Pour rappel, la France était à la fin du quatrième trimestre 2024 le pays qui détenait le troisième taux d'endettement public rapporté au PIB le plus élevé, derrière la Grèce (153,6% à fin 2024) et l'Italie (135,3%). Mais ces deux pays sont dans la phase descendante. La Grèce est passée depuis 2021 de plus de 197% à 153,6%. L'Italie, de son côté, a vu son ratio d'endettement fondre de 10 points sur la même période, de 145,7% à 135,3%. La France, elle, a vu le sien enfler en 2024 et en 2025.

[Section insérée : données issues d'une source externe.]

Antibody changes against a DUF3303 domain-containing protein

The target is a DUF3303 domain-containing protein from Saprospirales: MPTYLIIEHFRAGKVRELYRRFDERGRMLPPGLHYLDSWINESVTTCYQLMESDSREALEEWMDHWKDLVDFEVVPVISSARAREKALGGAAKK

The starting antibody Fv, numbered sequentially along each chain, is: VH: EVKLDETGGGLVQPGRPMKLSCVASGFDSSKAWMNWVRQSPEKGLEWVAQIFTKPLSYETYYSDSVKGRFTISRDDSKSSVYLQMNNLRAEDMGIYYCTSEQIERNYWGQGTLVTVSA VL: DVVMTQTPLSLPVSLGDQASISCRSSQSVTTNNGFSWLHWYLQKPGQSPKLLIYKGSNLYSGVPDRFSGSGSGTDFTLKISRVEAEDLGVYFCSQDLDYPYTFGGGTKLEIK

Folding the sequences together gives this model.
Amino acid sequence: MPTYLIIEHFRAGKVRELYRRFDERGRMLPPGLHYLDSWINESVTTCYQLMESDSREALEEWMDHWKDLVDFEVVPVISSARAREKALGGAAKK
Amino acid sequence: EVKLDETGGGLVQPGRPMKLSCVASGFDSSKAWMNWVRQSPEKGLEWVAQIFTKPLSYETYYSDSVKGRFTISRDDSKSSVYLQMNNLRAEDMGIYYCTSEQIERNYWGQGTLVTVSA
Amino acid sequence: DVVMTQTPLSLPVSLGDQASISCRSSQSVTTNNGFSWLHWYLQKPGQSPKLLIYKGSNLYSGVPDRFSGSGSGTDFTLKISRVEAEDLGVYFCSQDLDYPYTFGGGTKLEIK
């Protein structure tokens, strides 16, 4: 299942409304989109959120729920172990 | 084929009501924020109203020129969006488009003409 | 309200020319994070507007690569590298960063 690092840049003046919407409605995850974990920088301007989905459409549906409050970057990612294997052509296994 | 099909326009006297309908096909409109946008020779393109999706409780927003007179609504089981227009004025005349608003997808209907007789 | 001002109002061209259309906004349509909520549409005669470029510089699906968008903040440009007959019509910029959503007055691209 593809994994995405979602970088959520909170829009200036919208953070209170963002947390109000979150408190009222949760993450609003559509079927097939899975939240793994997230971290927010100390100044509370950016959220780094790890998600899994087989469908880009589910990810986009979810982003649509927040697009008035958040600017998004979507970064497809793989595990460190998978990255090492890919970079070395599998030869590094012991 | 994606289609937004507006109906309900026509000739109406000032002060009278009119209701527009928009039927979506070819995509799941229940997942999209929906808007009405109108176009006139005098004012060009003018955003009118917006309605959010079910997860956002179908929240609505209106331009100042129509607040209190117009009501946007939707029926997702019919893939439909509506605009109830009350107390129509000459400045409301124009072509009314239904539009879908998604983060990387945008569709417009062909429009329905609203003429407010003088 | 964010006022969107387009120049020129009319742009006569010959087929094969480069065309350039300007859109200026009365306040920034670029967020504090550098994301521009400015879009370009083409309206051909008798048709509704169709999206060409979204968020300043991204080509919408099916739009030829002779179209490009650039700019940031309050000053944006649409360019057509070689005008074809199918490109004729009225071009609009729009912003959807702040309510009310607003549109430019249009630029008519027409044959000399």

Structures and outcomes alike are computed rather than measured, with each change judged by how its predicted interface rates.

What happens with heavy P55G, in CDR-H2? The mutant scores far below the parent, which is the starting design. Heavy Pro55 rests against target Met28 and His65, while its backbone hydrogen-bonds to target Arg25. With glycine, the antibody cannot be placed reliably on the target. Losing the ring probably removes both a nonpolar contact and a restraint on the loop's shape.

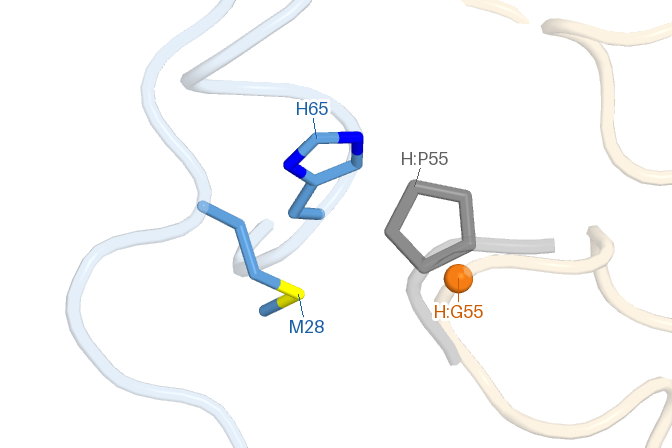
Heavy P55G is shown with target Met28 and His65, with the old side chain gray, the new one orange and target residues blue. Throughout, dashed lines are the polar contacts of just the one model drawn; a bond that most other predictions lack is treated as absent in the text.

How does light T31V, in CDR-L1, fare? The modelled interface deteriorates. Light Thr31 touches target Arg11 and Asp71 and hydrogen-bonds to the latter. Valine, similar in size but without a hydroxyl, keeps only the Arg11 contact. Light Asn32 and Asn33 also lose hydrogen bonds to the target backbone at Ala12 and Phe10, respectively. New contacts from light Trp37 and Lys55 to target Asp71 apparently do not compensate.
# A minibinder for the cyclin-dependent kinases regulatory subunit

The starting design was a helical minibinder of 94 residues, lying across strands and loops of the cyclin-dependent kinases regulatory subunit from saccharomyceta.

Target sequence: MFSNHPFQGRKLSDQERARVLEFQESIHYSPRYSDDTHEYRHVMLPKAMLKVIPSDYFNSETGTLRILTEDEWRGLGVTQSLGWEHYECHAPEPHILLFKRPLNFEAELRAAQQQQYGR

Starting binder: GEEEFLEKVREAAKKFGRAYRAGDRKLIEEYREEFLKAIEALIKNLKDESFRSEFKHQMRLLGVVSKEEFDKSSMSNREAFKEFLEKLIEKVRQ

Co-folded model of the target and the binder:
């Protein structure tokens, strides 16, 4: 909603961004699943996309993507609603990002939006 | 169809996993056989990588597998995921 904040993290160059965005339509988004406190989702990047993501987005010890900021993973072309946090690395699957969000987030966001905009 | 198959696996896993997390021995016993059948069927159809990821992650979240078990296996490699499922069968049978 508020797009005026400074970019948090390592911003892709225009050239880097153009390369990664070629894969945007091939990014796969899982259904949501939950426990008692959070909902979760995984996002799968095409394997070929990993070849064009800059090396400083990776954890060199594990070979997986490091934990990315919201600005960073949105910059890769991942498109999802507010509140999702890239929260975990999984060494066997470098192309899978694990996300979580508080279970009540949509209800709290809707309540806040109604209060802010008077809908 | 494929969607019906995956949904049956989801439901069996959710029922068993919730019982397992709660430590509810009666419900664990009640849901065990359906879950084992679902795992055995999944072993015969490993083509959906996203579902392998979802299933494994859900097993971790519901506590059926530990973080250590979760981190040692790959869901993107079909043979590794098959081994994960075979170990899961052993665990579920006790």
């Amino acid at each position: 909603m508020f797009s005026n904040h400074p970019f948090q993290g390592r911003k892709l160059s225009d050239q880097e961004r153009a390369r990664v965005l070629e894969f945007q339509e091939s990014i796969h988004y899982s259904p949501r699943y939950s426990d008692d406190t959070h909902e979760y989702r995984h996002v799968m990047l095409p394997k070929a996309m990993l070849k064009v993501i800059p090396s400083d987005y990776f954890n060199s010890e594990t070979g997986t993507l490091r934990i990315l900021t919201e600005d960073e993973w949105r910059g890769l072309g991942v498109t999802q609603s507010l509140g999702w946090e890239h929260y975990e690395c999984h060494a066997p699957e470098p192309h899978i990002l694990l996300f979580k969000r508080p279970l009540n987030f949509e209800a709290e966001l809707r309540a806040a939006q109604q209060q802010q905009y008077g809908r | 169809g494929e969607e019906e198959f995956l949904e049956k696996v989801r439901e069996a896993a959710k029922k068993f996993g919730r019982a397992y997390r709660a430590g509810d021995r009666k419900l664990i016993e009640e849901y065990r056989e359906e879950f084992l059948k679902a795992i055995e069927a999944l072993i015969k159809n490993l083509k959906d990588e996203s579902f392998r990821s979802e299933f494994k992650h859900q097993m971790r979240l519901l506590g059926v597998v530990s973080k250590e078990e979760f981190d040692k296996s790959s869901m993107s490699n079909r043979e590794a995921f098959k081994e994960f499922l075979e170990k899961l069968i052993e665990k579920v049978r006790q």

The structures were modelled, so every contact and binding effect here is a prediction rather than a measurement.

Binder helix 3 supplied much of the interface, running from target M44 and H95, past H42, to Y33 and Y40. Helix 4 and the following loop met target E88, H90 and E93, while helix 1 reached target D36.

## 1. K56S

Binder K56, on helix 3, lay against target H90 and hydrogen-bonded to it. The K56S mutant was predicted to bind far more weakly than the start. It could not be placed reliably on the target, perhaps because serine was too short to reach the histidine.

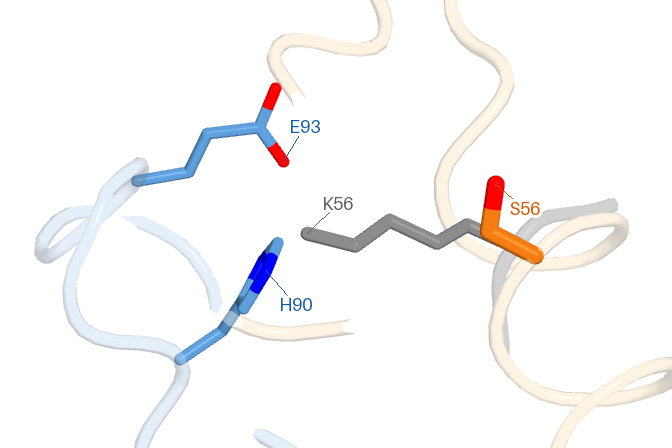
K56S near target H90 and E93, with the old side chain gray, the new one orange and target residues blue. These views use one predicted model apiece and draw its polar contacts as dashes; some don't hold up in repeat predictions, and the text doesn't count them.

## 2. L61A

"Une grosse partie de cet écart (de taux à 5 ans) vient de la perception de l'Italie par les marchés qui s'est améliorée", confirme sur BFM Business Dorothée Rouzet, cheffe économiste de la direction générale du Trésor. Elle rappelle en effet que l'Italie a connu un "rebond économique post-Covid assez fort, facilité par les fonds européens" et que le pays est parvenu à baisser son déficit: "C’était plus de 7% du PIB en 2023, c’était 3,4% l’année dernière". Enfin, "ils dégagent aussi un excédent primaire sur leur budget. C'est le seul pays du G7 qui le fait, et puis ils ont plus de stabilité politique qu’auparavant", relève l'économiste.
"Stratégie de communication"
"Je ne pense pas qu'il faille s'inquiéter (de cet écart de taux). Le fait que l'Italie aille mieux est une très bonne nouvelle", abonde Xavier Timbeau, directeur principal de l'OFCE. Même constat de la part de Jean-Marc Daniel, professeur à l'ESCP et éditorialiste BFM Business. Lui juge que l'alerte d'Éric Lombard ressemble avant tout à "une stratégie de communication", une manière de créer un électrochoc dans l'opinion avec "le symbole de l'Italie qu'on a présenté régulièrement comme le mauvais élève de l'Europe, l'achétype du Club Med. Mais l'Italie est maintenant plus performante que nous".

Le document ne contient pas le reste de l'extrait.